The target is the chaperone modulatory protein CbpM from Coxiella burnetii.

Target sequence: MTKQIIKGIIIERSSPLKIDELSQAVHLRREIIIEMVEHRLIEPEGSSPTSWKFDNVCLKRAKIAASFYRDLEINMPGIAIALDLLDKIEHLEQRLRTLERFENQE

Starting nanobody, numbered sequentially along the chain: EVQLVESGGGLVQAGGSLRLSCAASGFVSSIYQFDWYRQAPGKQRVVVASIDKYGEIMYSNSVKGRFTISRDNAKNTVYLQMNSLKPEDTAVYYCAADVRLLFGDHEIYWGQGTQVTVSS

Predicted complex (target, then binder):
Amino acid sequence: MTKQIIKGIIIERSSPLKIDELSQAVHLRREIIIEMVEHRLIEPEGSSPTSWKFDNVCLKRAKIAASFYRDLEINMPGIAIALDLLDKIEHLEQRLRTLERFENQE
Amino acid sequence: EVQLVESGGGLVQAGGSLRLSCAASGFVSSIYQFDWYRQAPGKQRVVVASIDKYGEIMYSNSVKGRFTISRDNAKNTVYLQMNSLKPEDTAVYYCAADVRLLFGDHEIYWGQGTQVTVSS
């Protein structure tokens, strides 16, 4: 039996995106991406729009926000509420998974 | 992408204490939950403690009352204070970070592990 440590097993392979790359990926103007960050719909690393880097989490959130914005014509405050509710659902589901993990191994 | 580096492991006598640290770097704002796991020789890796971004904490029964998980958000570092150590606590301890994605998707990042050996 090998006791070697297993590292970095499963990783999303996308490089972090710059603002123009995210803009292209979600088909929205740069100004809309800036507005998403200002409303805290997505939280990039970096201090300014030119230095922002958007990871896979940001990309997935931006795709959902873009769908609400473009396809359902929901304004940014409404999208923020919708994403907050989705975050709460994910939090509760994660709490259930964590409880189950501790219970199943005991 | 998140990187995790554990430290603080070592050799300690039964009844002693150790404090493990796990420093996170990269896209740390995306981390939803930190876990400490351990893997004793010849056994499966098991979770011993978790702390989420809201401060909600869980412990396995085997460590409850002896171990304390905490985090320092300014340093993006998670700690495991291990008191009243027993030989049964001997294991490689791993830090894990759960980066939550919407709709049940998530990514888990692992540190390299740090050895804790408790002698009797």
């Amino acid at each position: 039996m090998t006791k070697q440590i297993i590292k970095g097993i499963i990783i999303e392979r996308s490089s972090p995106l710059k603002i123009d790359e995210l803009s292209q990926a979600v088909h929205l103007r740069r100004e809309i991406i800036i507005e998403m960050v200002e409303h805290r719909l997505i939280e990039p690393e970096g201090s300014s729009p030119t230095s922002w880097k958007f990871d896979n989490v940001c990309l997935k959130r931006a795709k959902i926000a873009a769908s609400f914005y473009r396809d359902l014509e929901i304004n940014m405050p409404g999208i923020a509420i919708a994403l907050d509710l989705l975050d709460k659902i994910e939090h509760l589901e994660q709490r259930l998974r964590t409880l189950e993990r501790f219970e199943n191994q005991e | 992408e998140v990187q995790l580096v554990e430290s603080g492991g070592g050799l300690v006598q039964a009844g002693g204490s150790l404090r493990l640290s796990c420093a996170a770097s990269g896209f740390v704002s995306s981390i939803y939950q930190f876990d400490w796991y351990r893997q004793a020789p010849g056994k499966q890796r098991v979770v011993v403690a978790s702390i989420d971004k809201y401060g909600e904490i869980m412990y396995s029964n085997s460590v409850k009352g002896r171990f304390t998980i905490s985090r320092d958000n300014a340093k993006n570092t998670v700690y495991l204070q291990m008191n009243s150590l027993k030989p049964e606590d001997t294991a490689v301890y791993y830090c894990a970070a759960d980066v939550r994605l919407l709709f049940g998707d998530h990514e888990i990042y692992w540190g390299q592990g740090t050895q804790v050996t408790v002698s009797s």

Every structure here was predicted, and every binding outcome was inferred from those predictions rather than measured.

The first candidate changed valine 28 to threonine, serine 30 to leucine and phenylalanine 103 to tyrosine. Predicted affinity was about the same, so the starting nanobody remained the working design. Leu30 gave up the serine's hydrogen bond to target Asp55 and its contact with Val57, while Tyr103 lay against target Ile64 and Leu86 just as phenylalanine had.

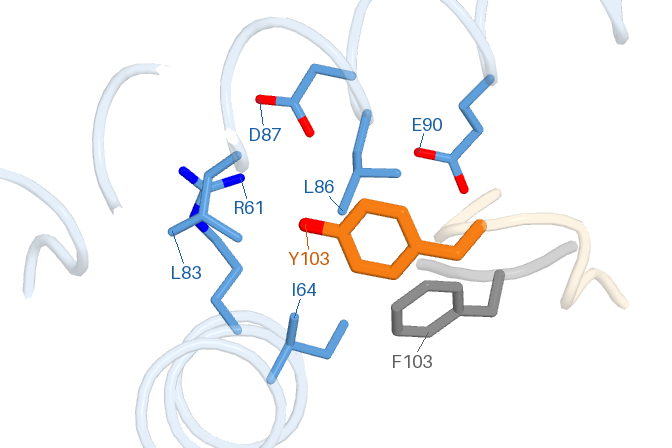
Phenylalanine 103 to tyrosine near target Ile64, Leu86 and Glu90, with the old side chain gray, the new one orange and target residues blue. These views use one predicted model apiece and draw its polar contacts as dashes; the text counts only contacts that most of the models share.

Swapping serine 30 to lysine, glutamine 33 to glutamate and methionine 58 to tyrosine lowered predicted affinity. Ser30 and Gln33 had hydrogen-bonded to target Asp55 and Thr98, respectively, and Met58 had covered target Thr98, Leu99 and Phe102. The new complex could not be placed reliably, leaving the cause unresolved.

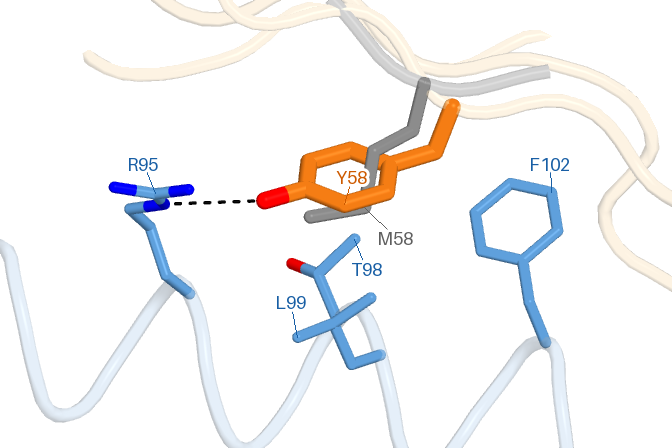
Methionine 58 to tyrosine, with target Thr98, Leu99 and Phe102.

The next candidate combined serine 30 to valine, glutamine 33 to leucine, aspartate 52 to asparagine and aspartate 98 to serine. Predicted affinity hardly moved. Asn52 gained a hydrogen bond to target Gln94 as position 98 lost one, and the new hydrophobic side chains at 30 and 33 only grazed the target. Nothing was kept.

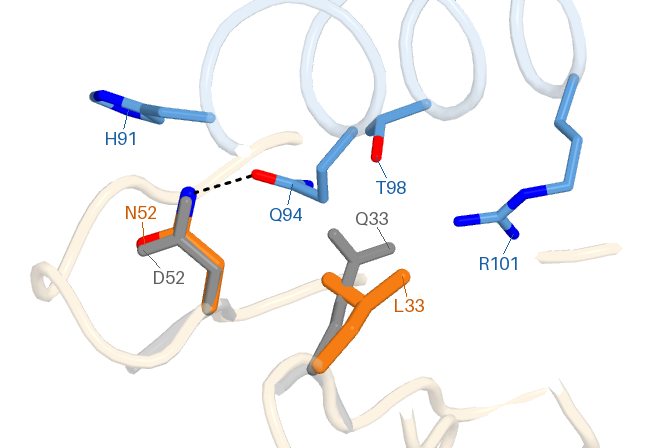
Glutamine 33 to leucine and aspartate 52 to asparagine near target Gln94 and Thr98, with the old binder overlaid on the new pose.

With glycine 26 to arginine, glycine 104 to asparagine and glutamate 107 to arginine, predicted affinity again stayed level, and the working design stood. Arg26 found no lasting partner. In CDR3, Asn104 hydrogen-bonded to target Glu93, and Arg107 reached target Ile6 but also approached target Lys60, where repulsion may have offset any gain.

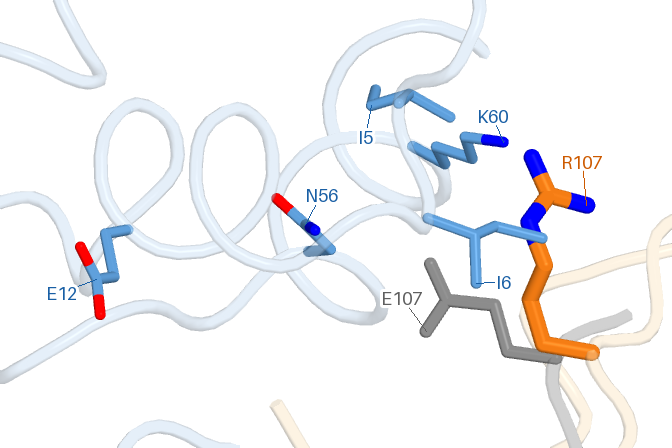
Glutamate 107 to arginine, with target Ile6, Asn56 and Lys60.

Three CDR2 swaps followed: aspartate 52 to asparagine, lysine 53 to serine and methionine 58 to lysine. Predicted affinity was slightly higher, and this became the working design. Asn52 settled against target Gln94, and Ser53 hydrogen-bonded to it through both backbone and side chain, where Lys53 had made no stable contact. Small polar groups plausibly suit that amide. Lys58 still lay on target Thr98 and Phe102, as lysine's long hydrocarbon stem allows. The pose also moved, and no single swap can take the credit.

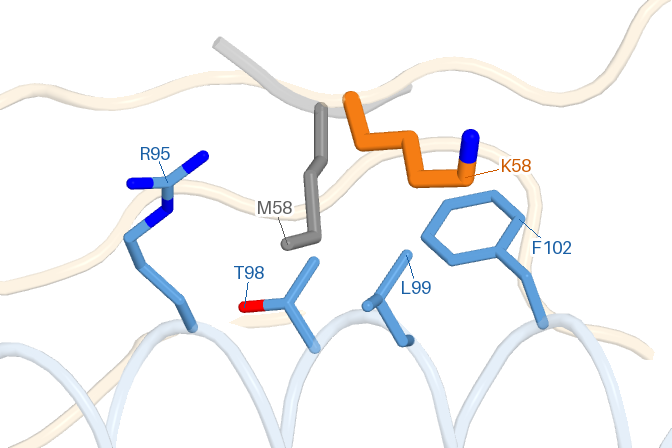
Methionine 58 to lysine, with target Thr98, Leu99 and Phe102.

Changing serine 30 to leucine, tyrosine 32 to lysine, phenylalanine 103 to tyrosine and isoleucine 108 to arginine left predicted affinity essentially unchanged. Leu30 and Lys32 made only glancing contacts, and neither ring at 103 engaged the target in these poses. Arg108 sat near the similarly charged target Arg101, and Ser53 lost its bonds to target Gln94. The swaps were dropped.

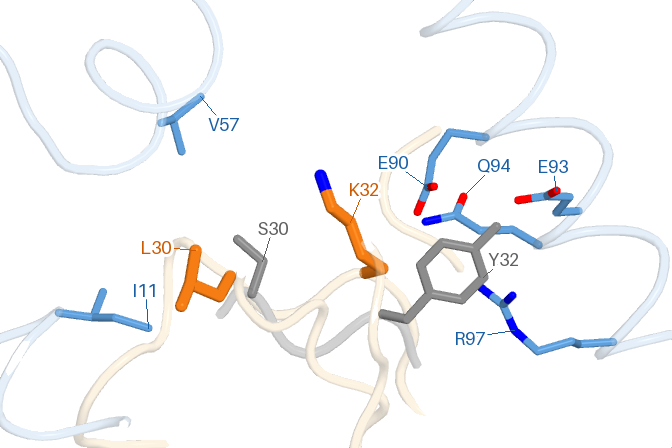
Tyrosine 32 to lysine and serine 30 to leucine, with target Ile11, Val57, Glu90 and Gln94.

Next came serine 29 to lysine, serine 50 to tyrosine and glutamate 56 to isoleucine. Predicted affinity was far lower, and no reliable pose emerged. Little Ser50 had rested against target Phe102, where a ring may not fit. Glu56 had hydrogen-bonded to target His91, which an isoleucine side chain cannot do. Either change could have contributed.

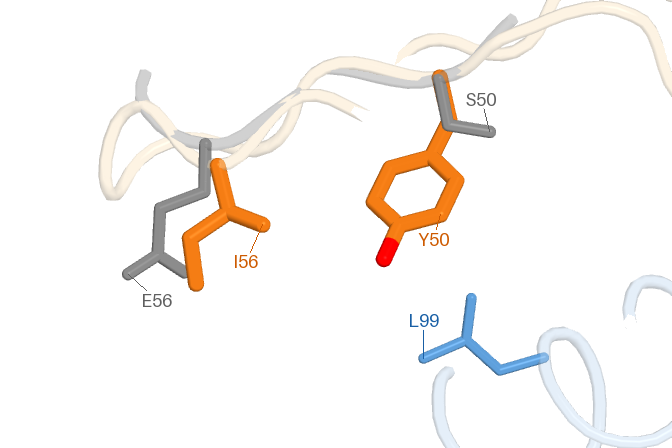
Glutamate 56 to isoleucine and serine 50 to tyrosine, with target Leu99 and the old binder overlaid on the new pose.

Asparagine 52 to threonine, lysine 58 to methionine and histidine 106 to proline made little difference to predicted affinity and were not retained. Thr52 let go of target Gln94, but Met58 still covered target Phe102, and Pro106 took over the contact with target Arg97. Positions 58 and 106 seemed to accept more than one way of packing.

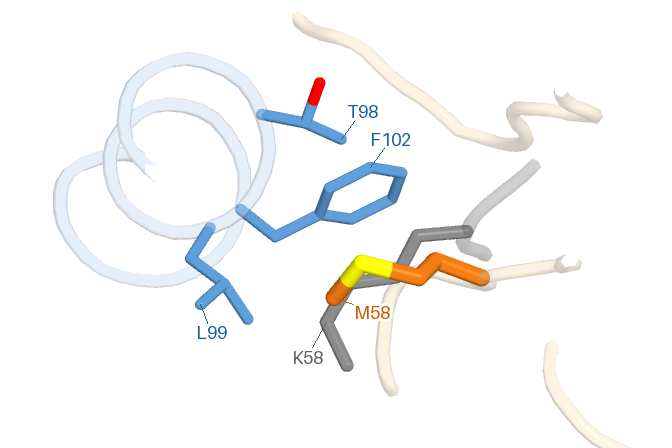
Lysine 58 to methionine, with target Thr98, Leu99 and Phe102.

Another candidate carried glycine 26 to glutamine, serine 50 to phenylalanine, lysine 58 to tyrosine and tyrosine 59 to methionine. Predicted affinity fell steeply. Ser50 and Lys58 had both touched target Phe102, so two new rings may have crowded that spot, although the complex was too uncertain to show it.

* **Required action**: The answer must be every line of the records that holds the string "glycine".

* **Solution to this exercise**:
With glycine 26 to arginine, glycine 104 to asparagine and glutamate 107 to arginine, predicted affinity again stayed level, and the working design stood. Arg26 found no lasting partner. In CDR3, Asn104 hydrogen-bonded to target Glu93, and Arg107 reached target Ile6 but also approached target Lys60, where repulsion may have offset any gain.
Another candidate carried glycine 26 to glutamine, serine 50 to phenylalanine, lysine 58 to tyrosine and tyrosine 59 to methionine. Predicted affinity fell steeply. Ser50 and Lys58 had both touched target Phe102, so two new rings may have crowded that spot, although the complex was too uncertain to show it.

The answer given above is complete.